_PROMPT_.
Beginning at the line containing "H:Arg102 to Tyr, with Arg45 and Met46." in the material below and ending at the line containing "Prediction: Bad idea;", return each line exactly and add nothing.

_PROVIDED RECORDS_.

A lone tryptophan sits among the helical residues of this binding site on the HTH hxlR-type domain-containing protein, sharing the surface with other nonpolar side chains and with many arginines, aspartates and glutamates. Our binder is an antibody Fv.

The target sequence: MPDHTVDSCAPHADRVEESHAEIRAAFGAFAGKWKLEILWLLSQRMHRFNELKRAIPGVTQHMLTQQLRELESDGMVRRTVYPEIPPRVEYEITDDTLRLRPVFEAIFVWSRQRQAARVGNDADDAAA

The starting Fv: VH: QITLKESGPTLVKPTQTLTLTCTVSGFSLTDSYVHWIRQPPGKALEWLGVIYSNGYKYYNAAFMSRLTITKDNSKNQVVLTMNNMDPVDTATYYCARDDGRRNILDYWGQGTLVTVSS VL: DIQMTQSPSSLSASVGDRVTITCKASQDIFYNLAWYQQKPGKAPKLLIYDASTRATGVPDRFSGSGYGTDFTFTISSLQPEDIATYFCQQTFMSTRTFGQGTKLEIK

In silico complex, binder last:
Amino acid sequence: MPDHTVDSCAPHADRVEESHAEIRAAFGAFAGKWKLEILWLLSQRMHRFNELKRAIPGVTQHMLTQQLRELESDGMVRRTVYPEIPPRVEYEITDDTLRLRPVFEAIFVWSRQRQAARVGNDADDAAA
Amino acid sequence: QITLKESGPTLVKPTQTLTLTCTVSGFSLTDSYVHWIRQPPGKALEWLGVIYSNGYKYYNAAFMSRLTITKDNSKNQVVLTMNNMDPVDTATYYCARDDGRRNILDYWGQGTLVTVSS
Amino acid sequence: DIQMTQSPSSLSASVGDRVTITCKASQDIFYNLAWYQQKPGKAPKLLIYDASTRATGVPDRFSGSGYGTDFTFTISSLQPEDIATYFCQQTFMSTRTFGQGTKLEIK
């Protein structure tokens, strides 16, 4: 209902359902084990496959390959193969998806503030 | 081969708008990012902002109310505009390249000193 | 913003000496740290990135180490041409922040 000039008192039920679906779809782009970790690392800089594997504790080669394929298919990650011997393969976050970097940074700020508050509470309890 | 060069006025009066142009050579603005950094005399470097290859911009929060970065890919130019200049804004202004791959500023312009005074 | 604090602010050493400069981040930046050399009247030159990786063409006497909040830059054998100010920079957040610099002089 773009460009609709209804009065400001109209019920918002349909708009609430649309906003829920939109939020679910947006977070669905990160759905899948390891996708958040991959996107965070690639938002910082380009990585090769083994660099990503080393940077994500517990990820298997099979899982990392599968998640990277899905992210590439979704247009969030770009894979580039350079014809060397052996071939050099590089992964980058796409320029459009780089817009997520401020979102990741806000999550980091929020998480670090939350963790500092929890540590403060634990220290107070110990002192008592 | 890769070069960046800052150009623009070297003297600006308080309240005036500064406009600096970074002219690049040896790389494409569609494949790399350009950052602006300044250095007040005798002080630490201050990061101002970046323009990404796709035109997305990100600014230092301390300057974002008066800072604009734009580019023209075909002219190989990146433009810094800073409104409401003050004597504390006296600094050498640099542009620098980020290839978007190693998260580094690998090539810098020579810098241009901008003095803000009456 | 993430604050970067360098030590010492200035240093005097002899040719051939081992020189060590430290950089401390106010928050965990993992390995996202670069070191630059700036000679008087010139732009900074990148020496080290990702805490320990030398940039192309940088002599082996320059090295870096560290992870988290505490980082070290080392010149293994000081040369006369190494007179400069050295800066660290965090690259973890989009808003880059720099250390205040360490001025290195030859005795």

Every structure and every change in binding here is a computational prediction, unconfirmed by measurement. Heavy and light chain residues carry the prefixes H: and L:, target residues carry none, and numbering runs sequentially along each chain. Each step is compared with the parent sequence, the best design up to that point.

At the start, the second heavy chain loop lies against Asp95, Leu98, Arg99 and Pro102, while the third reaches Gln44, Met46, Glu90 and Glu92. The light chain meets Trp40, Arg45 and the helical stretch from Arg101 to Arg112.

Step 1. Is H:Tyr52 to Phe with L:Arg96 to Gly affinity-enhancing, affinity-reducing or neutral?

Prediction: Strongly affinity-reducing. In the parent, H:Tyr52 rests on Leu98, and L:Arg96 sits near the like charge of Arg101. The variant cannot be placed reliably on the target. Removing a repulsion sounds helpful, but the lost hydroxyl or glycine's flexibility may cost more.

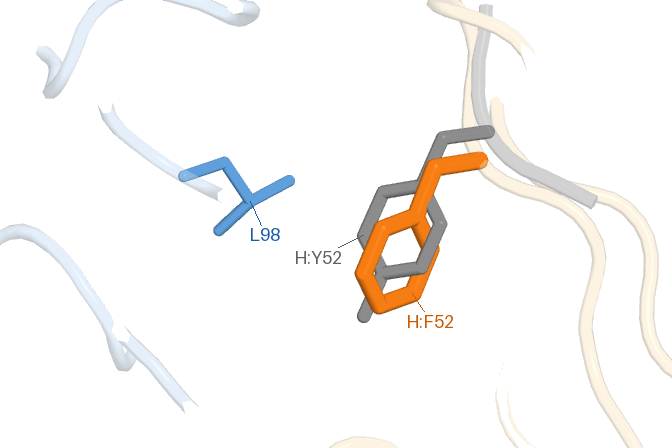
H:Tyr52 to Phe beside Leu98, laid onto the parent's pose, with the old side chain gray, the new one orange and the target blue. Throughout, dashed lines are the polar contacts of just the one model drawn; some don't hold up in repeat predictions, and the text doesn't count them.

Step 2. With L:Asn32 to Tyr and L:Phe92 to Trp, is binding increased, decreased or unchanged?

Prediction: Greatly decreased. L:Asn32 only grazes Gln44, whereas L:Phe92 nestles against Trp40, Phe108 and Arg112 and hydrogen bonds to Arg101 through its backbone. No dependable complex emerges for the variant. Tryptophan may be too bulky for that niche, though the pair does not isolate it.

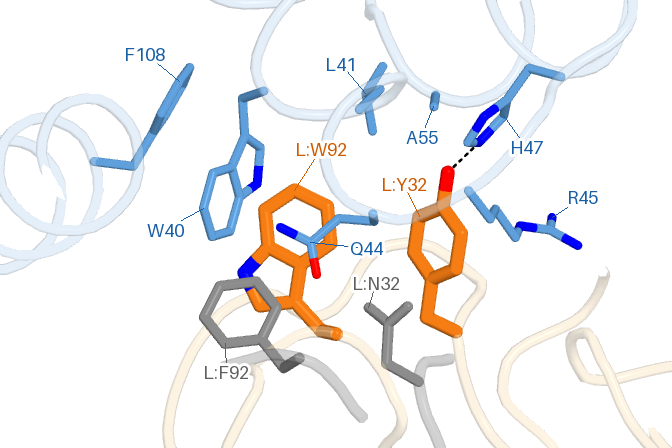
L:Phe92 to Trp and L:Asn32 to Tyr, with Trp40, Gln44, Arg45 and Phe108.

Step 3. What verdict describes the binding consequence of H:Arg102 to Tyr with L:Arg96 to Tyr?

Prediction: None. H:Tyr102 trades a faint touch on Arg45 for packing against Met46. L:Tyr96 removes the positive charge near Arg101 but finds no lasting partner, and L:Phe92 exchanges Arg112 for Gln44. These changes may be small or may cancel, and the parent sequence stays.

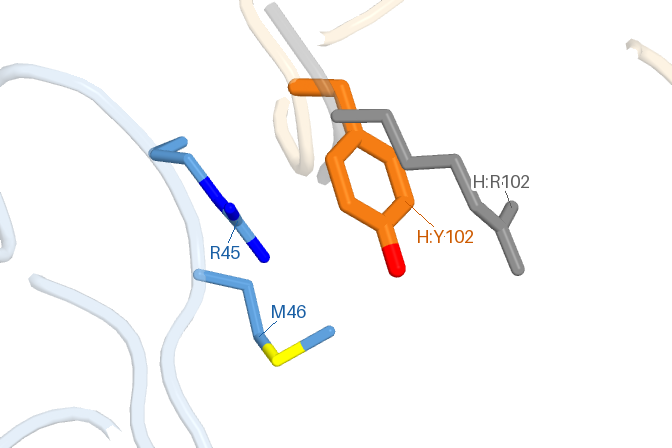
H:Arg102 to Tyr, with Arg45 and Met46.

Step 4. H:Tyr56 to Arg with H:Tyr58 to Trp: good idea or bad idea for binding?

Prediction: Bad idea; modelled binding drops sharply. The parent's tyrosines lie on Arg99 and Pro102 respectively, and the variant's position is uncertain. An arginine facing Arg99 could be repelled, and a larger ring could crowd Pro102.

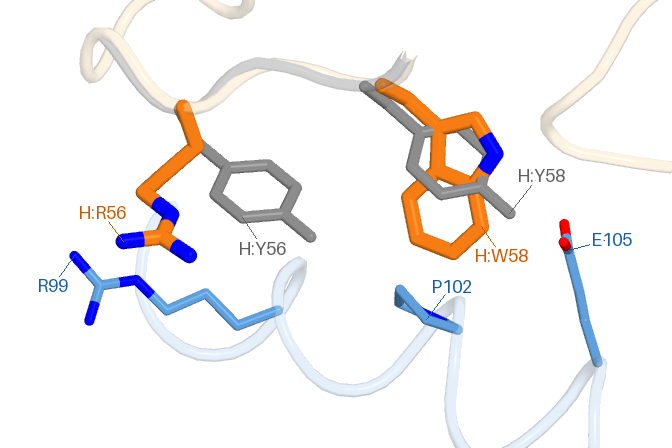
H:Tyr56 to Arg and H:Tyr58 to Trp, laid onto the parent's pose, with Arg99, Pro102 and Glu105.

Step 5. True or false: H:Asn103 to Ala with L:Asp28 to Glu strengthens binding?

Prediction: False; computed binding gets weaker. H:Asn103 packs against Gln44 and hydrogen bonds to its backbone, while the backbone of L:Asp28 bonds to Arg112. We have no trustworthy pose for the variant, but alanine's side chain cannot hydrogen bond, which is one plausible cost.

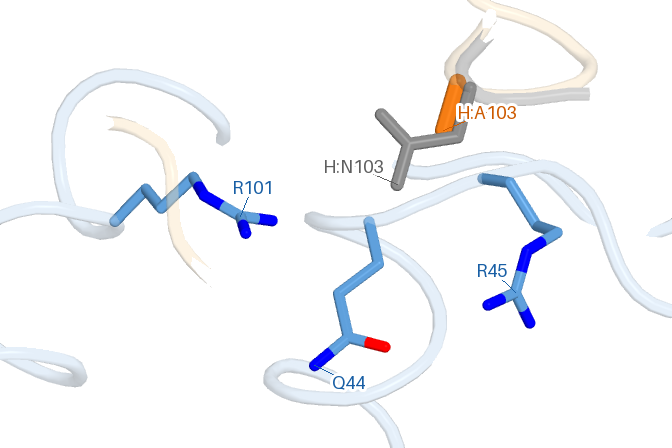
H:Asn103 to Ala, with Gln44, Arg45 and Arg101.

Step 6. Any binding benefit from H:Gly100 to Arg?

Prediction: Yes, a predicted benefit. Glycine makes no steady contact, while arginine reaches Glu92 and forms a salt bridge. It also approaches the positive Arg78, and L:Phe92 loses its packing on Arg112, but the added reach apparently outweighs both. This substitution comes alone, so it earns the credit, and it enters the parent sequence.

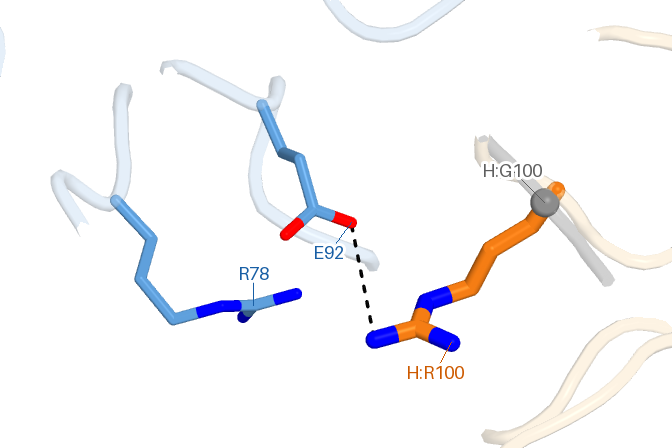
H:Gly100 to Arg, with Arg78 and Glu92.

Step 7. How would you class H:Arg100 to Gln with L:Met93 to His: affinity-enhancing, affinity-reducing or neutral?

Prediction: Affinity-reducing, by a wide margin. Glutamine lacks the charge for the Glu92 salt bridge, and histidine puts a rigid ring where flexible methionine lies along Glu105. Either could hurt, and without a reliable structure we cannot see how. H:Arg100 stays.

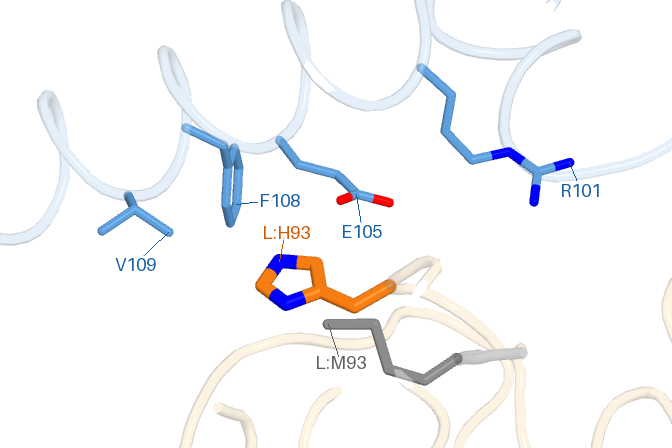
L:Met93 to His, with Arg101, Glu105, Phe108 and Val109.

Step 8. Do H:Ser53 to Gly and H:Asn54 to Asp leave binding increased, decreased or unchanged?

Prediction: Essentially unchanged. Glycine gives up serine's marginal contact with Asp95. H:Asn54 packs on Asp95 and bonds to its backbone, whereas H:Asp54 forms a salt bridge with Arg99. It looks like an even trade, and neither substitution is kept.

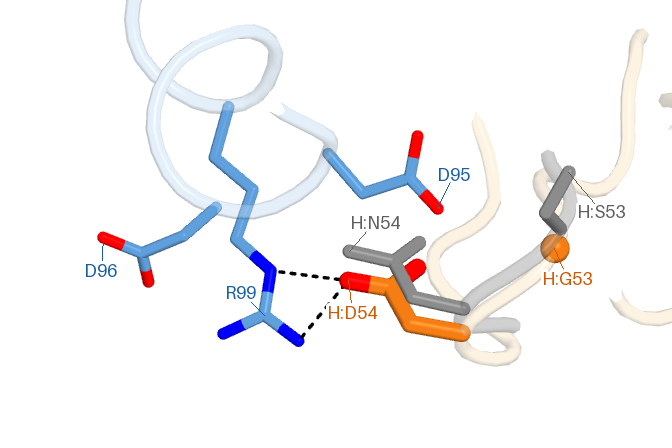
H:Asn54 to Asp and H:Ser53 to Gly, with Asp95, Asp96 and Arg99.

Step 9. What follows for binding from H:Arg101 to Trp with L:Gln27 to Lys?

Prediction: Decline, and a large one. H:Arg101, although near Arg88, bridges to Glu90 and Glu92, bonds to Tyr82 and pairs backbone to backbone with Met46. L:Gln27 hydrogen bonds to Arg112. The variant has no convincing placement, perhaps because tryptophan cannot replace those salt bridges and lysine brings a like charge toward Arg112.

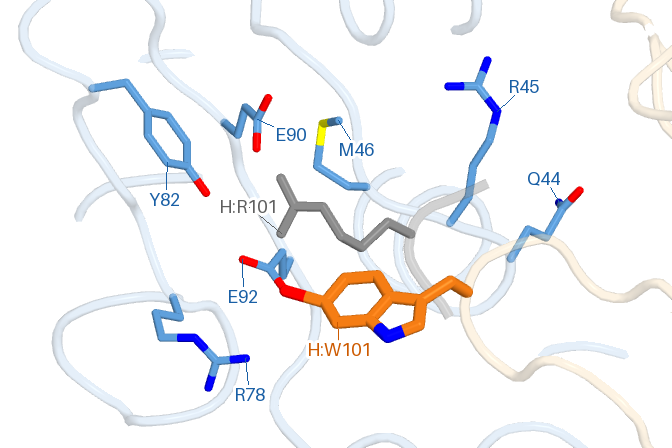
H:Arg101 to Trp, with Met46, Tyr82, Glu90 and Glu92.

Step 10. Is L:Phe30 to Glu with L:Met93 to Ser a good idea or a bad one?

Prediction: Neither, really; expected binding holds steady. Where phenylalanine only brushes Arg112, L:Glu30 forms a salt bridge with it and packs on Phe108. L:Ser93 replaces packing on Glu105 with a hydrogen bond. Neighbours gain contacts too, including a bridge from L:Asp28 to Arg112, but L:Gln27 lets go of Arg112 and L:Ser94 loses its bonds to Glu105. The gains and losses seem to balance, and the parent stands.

_ANSWER FOR THIS EXERCISE_.
H:Arg102 to Tyr, with Arg45 and Met46.

Step 4. H:Tyr56 to Arg with H:Tyr58 to Trp: good idea or bad idea for binding?

Prediction: Bad idea; modelled binding drops sharply. The parent's tyrosines lie on Arg99 and Pro102 respectively, and the variant's position is uncertain. An arginine facing Arg99 could be repelled, and a larger ring could crowd Pro102.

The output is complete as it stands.